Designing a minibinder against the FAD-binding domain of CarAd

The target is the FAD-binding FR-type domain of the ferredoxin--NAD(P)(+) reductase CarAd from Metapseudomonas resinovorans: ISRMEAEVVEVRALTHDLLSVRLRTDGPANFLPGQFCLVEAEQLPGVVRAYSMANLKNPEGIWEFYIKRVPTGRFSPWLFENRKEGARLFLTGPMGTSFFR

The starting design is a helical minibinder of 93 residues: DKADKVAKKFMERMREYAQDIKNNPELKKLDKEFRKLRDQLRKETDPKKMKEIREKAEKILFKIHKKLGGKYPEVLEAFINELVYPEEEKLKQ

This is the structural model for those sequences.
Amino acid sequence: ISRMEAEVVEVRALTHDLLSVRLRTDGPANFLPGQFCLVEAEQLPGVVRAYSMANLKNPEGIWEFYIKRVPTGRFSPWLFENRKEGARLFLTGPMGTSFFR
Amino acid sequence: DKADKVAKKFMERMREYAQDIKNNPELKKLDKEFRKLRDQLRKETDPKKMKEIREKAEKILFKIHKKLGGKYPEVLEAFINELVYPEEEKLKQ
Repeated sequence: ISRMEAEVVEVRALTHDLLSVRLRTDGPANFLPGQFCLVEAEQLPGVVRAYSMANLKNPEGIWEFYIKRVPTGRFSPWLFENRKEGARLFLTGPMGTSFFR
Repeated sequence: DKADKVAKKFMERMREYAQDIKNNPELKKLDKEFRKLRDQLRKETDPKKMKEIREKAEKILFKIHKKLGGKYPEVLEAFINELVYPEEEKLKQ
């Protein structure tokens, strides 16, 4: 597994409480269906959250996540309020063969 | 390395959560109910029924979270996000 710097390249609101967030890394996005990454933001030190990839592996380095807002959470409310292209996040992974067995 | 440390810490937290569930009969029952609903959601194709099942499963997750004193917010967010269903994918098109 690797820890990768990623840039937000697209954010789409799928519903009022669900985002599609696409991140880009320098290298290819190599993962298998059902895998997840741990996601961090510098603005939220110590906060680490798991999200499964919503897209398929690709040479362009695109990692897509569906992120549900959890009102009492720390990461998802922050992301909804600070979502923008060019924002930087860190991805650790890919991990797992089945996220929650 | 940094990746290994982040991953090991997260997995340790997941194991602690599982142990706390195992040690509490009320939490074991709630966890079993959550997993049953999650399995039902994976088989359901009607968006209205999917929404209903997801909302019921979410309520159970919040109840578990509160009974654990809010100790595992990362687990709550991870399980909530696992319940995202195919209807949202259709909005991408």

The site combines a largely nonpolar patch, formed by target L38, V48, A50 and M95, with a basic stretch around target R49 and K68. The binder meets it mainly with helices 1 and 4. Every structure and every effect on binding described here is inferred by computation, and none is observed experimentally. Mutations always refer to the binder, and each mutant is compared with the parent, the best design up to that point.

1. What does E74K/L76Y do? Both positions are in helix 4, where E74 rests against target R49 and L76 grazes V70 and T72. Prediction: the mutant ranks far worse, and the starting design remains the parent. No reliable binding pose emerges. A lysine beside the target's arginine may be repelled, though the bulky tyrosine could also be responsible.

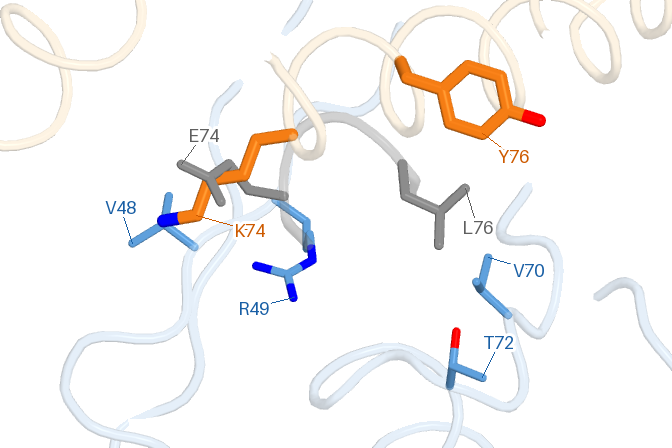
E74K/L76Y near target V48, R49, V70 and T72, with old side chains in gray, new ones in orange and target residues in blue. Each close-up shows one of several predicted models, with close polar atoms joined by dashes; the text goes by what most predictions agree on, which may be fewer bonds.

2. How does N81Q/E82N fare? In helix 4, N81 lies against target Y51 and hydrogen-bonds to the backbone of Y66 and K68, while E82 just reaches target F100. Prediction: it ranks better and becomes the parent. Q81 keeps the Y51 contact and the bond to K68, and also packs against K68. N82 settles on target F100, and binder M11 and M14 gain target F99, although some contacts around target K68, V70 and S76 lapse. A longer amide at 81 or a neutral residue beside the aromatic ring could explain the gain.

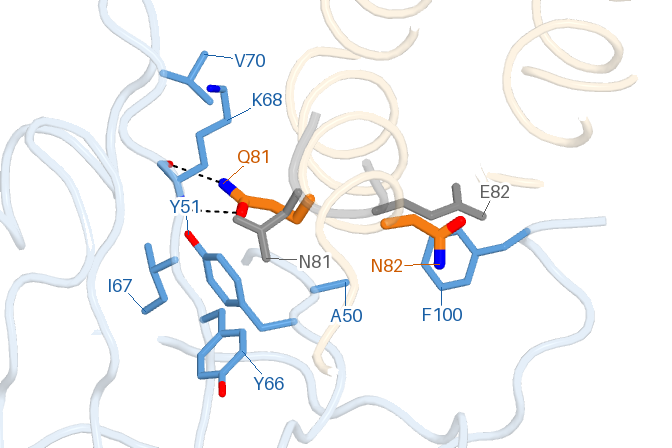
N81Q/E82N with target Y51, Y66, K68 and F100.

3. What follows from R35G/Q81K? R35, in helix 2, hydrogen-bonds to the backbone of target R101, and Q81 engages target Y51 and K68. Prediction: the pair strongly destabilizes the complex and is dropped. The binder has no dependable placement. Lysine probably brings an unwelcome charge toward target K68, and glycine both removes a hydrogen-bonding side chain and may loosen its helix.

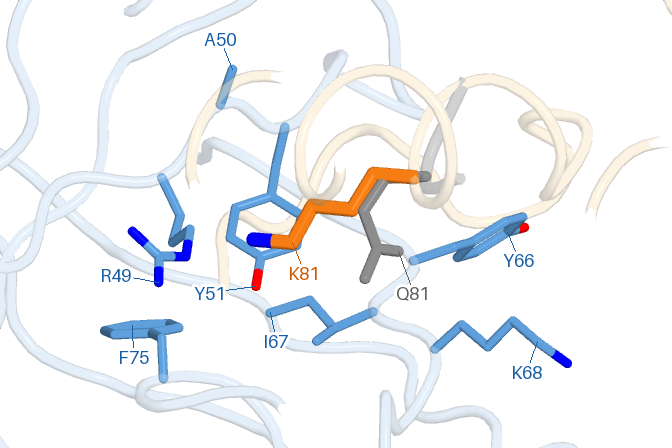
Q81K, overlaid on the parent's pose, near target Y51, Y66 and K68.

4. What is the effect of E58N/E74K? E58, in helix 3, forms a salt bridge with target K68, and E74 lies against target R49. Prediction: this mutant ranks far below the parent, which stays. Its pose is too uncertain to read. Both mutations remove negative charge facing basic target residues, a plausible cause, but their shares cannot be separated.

.....

Required action ->
Return exactly, and only, the lines above starting at the line that contains "The target is" and ending at the line that contains "structure tokens, strides".

Response to this exercise ->
The target is the FAD-binding FR-type domain of the ferredoxin--NAD(P)(+) reductase CarAd from Metapseudomonas resinovorans: ISRMEAEVVEVRALTHDLLSVRLRTDGPANFLPGQFCLVEAEQLPGVVRAYSMANLKNPEGIWEFYIKRVPTGRFSPWLFENRKEGARLFLTGPMGTSFFR

The starting design is a helical minibinder of 93 residues: DKADKVAKKFMERMREYAQDIKNNPELKKLDKEFRKLRDQLRKETDPKKMKEIREKAEKILFKIHKKLGGKYPEVLEAFINELVYPEEEKLKQ

This is the structural model for those sequences.
Amino acid sequence: ISRMEAEVVEVRALTHDLLSVRLRTDGPANFLPGQFCLVEAEQLPGVVRAYSMANLKNPEGIWEFYIKRVPTGRFSPWLFENRKEGARLFLTGPMGTSFFR
Amino acid sequence: DKADKVAKKFMERMREYAQDIKNNPELKKLDKEFRKLRDQLRKETDPKKMKEIREKAEKILFKIHKKLGGKYPEVLEAFINELVYPEEEKLKQ
Repeated sequence: ISRMEAEVVEVRALTHDLLSVRLRTDGPANFLPGQFCLVEAEQLPGVVRAYSMANLKNPEGIWEFYIKRVPTGRFSPWLFENRKEGARLFLTGPMGTSFFR
Repeated sequence: DKADKVAKKFMERMREYAQDIKNNPELKKLDKEFRKLRDQLRKETDPKKMKEIREKAEKILFKIHKKLGGKYPEVLEAFINELVYPEEEKLKQ
């Protein structure tokens, strides 16, 4: 597994409480269906959250996540309020063969 | 390395959560109910029924979270996000 710097390249609101967030890394996005990454933001030190990839592996380095807002959470409310292209996040992974067995 | 440390810490937290569930009969029952609903959601194709099942499963997750004193917010967010269903994918098109 690797820890990768990623840039937000697209954010789409799928519903009022669900985002599609696409991140880009320098290298290819190599993962298998059902895998997840741990996601961090510098603005939220110590906060680490798991999200499964919503897209398929690709040479362009695109990692897509569906992120549900959890009102009492720390990461998802922050992301909804600070979502923008060019924002930087860190991805650790890919991990797992089945996220929650 | 940094990746290994982040991953090991997260997995340790997941194991602690599982142990706390195992040690509490009320939490074991709630966890079993959550997993049953999650399995039902994976088989359901009607968006209205999917929404209903997801909302019921979410309520159970919040109840578990509160009974654990809010100790595992990362687990709550991870399980909530696992319940995202195919209807949202259709909005991408």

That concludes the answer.